Pelvic Floor Disorders
Incontinence affects millions of people at one time or another. Childbirth and menopause sometimes lead to urinary and fecal incontinence in women, but it’s wrong to say that they always do, and men can suffer from these conditions, too.
Pelvic health is not just about urinary incontinence and pelvic pain. It can also be about mobility, sexual health, weight management, hip/joint replacement, and digestive disorders. Irritable bowel syndrome, tailbone fractures, colorectal surgeries and removal of the prostate are factors leading to pelvic floor disorders that cause loss of control.
When an adult loses control of their bladder or bowel functions, it damages self-confidence and independence. A simple day is not so simple anymore.

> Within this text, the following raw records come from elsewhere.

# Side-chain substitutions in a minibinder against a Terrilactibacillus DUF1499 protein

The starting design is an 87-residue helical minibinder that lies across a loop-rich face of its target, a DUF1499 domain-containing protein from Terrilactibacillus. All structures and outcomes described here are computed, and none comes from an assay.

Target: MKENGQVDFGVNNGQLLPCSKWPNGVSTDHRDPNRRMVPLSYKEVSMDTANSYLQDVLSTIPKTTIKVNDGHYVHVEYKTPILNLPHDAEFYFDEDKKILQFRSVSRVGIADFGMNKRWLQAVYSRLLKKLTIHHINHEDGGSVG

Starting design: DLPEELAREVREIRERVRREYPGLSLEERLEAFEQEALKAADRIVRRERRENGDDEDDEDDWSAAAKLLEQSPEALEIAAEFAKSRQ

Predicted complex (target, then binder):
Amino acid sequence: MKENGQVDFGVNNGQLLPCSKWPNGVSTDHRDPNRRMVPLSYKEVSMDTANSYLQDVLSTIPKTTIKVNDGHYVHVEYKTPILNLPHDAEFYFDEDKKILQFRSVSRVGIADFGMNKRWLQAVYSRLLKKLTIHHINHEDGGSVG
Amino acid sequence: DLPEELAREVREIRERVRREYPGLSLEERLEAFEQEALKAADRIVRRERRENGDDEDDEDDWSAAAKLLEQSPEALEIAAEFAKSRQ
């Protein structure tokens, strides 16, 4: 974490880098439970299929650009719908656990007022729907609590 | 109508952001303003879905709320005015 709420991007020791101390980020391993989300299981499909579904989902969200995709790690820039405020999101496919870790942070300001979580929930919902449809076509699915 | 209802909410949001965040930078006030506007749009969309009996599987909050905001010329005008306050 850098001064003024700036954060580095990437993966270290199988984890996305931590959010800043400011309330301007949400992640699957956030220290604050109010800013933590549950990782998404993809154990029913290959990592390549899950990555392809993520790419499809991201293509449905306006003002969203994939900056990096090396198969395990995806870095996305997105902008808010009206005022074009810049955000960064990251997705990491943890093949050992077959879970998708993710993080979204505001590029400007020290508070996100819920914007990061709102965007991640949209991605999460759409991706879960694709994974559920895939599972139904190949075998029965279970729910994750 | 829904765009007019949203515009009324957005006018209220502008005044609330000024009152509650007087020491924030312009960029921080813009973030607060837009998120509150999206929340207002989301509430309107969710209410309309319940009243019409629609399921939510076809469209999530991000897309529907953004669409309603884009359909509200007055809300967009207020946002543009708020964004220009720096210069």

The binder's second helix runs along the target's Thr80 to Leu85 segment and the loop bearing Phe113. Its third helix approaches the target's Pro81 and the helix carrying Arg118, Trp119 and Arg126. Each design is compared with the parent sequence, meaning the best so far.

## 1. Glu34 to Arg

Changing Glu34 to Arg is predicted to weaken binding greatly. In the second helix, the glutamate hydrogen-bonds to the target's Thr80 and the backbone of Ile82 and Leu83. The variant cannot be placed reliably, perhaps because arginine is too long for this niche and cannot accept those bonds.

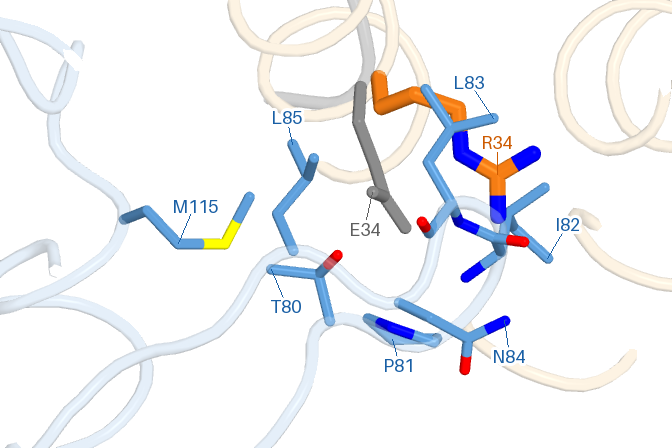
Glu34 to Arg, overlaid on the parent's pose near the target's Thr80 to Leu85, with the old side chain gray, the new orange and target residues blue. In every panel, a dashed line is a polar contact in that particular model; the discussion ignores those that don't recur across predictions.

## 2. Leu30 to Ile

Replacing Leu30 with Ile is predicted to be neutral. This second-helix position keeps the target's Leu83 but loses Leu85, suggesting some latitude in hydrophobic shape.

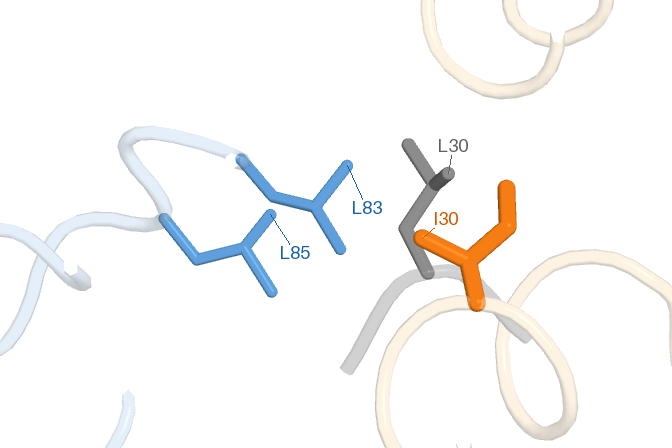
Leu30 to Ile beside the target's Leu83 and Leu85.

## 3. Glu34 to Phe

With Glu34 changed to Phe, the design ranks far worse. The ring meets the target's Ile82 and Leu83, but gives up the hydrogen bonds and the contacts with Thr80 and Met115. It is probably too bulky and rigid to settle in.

There are many possible causes, and an equal number of simple and effective treatment options.
Physical therapy can help patients regain control, typically, in a once per week program lasting eight weeks. When prescribed by your doctor, your physical therapy should be covered by Medicare and most third party insurance carriers.
Each individual’s program is designed to correct their particular circumstances. Typically, therapies to help pelvic floor disorders include:
- Evaluation of the sacral and pelvic floor musculature
- Electromyography (biofeedback) evaluation of the pelvic floor muscles
- Bladder diary and diet modifications/education
- Instruction/training of the pelvic floor muscles during lifting and exertion
- Pelvic Floor muscle re-education/strengthening/training using biofeedback
- Instruction in proper posture for fecal elimination
- Electrical stimulation for pelvic floor re-education and strengthening
- Abdominal stabilization exercises for pelvic girdle support
Like other In Motion physical therapy programs, the pelvic floor disorder program includes a detailed home exercise program with ongoing patient education.